A Charlotte, North Carolina-based nonprofit called HarborPath donated “more than 1,000 units of naloxone” to RiverValley Medical Wellness, a representative from HarborPath told us, “which accounts for all of the naloxone currently stocked on the mobile health unit.” Founded in 2012, HarborPath describes itself as a “safety net” for uninsured and underserved residents, distributing naloxone and other medications to Arkansas and 23 other states in the country.
It’s not HarborPath’s first boost to addiction services in Arkansas. Last November, Griffin approved the $232,880 purchase of 5,680 Naloxone kits from the company to be distributed to Arkansas law enforcement. Funding for that purchase comes from the state’s portion of the settlement money, as does the ARMOR clinic and a $50 million investment in a new pediatric opioid research facility at Arkansas Children’s Hospital.

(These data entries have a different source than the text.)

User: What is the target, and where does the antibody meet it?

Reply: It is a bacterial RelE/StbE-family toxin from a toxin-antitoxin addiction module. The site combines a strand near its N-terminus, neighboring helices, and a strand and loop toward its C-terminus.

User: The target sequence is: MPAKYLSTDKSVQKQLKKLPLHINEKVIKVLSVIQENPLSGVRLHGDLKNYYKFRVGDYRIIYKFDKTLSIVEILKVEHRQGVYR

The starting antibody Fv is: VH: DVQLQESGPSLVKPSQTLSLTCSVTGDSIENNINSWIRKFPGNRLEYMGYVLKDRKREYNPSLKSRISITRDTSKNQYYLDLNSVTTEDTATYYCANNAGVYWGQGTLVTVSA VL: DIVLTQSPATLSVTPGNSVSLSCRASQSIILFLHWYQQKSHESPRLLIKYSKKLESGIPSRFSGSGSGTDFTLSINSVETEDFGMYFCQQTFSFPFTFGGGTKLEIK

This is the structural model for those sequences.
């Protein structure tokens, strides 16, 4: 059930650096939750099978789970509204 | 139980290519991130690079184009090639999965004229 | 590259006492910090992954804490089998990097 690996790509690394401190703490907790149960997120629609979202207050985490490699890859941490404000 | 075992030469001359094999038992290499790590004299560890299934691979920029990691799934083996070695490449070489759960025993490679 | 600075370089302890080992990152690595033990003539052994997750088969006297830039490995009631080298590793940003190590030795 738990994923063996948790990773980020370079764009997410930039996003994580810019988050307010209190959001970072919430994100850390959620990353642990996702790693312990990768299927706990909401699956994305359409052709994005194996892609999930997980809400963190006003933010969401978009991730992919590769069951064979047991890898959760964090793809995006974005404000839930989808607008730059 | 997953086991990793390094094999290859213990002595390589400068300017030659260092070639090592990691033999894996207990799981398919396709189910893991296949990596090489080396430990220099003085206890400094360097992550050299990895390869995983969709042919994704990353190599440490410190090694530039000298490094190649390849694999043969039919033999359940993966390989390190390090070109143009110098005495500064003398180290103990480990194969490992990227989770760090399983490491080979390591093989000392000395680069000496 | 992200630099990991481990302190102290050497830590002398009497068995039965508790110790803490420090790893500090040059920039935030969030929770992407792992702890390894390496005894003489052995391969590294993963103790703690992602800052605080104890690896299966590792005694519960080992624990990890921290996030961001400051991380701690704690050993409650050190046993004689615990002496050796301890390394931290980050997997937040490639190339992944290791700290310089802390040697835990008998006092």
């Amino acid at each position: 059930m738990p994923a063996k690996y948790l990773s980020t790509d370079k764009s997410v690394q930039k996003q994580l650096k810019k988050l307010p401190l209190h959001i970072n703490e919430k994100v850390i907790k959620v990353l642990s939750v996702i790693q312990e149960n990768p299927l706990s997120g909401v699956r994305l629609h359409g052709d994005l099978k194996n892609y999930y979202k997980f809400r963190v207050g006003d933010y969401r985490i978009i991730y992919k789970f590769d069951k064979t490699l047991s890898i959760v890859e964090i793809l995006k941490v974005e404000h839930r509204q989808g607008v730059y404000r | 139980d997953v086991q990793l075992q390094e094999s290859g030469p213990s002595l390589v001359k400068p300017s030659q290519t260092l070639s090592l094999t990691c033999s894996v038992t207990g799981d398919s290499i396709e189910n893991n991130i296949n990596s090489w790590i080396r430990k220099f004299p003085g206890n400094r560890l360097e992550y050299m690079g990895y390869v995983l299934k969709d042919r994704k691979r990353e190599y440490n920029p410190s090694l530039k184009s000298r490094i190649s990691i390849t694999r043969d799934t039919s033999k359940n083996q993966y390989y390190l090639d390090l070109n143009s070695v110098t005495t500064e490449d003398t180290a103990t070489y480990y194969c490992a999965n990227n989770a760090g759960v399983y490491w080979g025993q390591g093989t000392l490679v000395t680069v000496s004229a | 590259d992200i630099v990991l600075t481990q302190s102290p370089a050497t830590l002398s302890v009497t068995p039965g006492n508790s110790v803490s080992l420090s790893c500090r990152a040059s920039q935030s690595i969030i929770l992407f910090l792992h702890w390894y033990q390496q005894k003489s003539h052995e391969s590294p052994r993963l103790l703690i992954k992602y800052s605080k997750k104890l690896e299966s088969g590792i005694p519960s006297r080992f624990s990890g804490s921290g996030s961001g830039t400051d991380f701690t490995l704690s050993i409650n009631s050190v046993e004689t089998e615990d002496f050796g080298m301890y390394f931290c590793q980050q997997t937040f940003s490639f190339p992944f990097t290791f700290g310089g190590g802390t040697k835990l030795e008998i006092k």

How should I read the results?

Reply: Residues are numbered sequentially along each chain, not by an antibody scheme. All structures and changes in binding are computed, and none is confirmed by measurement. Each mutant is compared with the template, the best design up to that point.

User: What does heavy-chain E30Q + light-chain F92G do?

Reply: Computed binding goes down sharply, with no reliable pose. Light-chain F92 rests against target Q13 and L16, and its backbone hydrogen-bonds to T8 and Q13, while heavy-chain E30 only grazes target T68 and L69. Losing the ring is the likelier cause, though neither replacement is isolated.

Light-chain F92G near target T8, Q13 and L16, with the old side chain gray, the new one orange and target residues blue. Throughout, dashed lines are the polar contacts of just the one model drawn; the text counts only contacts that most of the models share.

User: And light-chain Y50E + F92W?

Opioid abatement efforts are going mobile in another sense, too, with a new app called ReviveAR, launched by the Arkansas Opioid Recovery Partnership. It’s free to download, and greets phone users with a giant red button that says “REVIVE NOW” in English and Spanish, linking swiftly to a one-page opioid reversal tutorial, which you can read on the screen with accompanying illustrations or hear in audio form, hands-free.

Opioid recovery efforts like ReviveAR in Arkansas have been ramping up for years, and it’s not all been the work of well-funded state entities. Since 2017 when the Arkansas Naloxone Protocol was enacted into law, allowing pharmacists to sell the overdose reversal drug without a prescription, forward-thinking organizations like the Central Arkansas Harm Reduction Project have been providing life-saving Narcan (and lots more) to individuals in need — no questions asked.

As deaths from fentanyl overdoses have reached crisis mode in Arkansas, it’s become harder to defend the notion that the state should — or could — arrest its way out of its addiction problem. Even the toughest of police officers have begun to see overdoses less as crime scenes and more as instances of medical/mental health crisis. “Help doesn’t always have to mean going to jail,” Kirk Lane told us in 2023. He’s the former chief of police in Benton, and now, as director of ARORP, he oversees the dispensation of Arkansas’s opioid settlement money set aside for cities and counties. “I think we need to be creative in rethinking, ‘Do these people need to be handled in a criminal fashion, or are these people being victimized? Should we be criminally incarcerating them or pushing them to seek help and making that available to them?’”

The Partnership reports 175 projects funded so far with opioid settlement money. They range across all 75 counties.